The company reported 53,100 clinical tests (excluding its recently launched Guardant Shield blood-based colorectal cancer screening assay) and 10,500 biopharma tests in Q3, representing year-over-year increases of 21 percent and 40 percent, respectively.

In addition to test volume growth, the increase in precision oncology revenue was attributable to an increase in test reimbursement due to improved Medicare reimbursement for the laboratory-developed Guardant360 therapy selection test to $5,000, effective Jan. 1, 2024; and an increase in both Medicare Advantage and commercial payer reimbursement, Guardant co-CEO and Cofounder Helmy Eltoukhy noted in a statement.

"With this momentum, we are raising revenue guidance for the third time this year and improving our free cash flow outlook for the full year," Eltoukhy said. "The upgrade of Guardant360 LDT to Smart Liquid Biopsy has already contributed to an increase in both breadth and depth of accounts, and we expect this to be a strong growth driver for our therapy selection business going forward."

Guardant said that it now expects full-year revenues of $720 million to $725 million, representing growth of 28 percent to 29 percent, compared to a previous range of $690 million to $700 million (22 percent to 24 percent growth).

During a call with investors, Eltoukhy said that the company isn't yet ready to break out test volumes or revenue contribution for the firm's minimal residual disease assay Guardant Reveal.

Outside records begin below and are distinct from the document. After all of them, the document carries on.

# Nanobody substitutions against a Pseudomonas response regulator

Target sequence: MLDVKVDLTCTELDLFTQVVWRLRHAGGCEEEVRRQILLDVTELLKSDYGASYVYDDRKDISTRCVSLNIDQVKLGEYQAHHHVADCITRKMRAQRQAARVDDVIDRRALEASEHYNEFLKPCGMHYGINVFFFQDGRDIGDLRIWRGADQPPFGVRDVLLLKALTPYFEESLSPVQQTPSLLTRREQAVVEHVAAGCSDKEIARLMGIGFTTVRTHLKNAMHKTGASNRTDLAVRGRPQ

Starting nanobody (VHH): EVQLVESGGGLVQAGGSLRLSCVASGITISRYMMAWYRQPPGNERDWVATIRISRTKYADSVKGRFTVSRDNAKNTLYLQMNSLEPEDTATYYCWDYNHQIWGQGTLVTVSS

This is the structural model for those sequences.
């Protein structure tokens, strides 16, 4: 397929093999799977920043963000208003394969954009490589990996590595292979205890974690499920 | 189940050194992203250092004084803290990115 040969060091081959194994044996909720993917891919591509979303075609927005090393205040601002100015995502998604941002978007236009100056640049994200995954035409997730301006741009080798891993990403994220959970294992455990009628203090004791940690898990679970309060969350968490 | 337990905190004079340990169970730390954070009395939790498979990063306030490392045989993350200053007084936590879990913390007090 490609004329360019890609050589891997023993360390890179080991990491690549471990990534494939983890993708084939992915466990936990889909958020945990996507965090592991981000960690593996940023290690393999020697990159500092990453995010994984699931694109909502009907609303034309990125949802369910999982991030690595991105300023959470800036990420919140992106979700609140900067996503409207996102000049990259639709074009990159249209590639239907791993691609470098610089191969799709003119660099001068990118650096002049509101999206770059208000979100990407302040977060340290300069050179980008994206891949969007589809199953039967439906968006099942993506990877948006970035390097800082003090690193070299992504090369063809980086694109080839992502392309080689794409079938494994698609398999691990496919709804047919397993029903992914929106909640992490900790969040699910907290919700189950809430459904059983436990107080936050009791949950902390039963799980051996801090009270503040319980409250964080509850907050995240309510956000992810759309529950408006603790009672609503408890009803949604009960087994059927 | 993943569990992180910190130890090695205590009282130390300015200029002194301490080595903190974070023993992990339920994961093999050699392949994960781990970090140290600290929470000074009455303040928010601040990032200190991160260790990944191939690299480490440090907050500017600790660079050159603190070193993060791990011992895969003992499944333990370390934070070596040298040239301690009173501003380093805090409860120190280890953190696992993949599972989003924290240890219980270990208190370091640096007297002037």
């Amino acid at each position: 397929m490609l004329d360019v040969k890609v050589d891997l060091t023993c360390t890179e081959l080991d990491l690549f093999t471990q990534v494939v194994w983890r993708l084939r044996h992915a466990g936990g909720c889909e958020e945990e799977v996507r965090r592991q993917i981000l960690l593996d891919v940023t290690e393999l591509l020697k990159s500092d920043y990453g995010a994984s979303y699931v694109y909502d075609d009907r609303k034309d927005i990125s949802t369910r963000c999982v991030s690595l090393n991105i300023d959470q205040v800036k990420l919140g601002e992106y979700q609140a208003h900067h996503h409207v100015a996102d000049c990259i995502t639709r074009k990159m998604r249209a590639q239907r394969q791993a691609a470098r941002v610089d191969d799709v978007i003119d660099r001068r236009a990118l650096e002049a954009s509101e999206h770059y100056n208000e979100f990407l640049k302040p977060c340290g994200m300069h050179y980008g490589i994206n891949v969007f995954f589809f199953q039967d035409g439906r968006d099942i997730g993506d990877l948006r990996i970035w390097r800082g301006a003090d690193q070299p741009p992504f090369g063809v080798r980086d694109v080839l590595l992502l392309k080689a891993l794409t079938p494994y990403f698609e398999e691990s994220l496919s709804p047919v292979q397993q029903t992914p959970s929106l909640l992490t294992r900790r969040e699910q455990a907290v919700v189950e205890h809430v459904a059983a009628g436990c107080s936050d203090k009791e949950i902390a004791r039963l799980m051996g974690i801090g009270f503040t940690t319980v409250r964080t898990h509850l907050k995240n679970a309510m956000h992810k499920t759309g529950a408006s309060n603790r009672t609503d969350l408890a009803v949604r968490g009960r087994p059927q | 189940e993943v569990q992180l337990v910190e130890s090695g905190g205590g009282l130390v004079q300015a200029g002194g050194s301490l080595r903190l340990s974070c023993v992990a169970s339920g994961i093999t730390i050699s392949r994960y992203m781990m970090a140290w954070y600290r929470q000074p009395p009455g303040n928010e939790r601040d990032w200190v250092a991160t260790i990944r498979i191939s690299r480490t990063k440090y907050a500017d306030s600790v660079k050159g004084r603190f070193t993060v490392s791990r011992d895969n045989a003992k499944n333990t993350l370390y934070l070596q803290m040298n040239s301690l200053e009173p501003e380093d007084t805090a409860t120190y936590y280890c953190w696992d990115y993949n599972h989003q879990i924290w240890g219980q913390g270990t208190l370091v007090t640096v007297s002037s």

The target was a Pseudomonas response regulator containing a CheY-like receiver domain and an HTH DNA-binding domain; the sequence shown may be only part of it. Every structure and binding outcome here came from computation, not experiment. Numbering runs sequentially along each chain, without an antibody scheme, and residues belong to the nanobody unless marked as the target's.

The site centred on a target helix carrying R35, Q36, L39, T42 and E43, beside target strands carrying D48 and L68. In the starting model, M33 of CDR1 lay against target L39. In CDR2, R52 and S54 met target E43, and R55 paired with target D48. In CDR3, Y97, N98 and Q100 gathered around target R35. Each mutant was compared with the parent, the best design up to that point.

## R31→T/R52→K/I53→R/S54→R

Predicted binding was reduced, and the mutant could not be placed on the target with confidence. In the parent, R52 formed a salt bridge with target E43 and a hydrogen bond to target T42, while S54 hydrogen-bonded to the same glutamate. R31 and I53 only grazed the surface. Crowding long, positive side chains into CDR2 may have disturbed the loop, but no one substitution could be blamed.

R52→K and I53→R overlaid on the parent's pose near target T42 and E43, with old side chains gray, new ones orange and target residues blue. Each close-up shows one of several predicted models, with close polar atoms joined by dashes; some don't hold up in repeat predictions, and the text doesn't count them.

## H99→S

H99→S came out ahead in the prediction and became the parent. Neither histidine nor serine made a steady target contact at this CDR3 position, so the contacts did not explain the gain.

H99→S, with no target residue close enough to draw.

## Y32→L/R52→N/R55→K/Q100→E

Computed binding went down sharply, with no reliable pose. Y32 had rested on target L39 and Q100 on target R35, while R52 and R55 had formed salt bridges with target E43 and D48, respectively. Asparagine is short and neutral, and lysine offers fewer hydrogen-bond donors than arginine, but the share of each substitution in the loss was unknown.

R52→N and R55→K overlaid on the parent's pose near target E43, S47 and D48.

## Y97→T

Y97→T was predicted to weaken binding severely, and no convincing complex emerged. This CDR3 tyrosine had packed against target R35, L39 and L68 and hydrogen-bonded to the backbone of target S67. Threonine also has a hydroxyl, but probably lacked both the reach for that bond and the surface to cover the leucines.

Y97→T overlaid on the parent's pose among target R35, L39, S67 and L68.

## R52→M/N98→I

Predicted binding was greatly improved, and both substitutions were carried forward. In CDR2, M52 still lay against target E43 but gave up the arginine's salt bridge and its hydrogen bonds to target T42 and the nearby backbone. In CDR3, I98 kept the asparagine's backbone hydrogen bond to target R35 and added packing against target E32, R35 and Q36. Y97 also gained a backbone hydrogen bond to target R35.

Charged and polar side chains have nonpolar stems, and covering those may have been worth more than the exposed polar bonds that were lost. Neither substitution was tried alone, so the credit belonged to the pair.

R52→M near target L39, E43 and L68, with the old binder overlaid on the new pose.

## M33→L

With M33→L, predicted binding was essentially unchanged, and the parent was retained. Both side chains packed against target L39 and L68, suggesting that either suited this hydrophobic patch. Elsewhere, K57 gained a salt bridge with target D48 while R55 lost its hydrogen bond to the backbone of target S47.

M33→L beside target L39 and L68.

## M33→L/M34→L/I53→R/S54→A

However, he did hint that it was the second biggest driver of the firm's sequential revenue growth from Q2 to Q3, after Guardant360.

"It's still growing very nicely even though we're managing those volumes, and … we're really looking forward to 2025 being a pivotal year for Reveal," he said.

The company is still in discussion with the US Centers for Medicare and Medicaid Services regarding an expansion of coverage for Reveal for longitudinal monitoring. It is already reimbursed when used as a one-time test after surgical treatment of early-stage colorectal cancer. Eltoukhy said the firm believes it can negotiate coverage by early next year.

Eltoukhy noted that Guardant also has a study that it hopes to soon publish on the test's performance in detecting MRD in early-stage breast cancer, which would support another application for expansion of Medicare coverage in that population.

Regarding Guardant Shield, Eltoukhy said that after only a little more than two months on the market, uptake is still in its infancy.

"We'll see how the market shapes out," he said. "We don't expect to see any other competing tests to get FDA approval and Medicare reimbursement for at least the next two years, so we think we're in very good shape."

Co-CEO AmirAli Talasaz added that initial test volumes after the screening assay was launched have been ahead of Guardant's expectations.

During the third quarter the company trimmed its R&D expenditures 7 percent to $87.3 million from $93.9 million a year ago, while its SG&A spending grew 40 percent to $147.0 million from $105.1 million.

The company's Q3 net loss swelled to $107.8 million, or $.88 per share, from a net loss of $86.1 million, or $.73 per share, a year ago. Adjusted loss per share was $.45, bettering analysts' estimate of a $.74 loss per share.

Guardant finished the quarter with $688.4 million in cash, cash equivalents, and restricted cash, and $310.7 million in short-term marketable debt securities.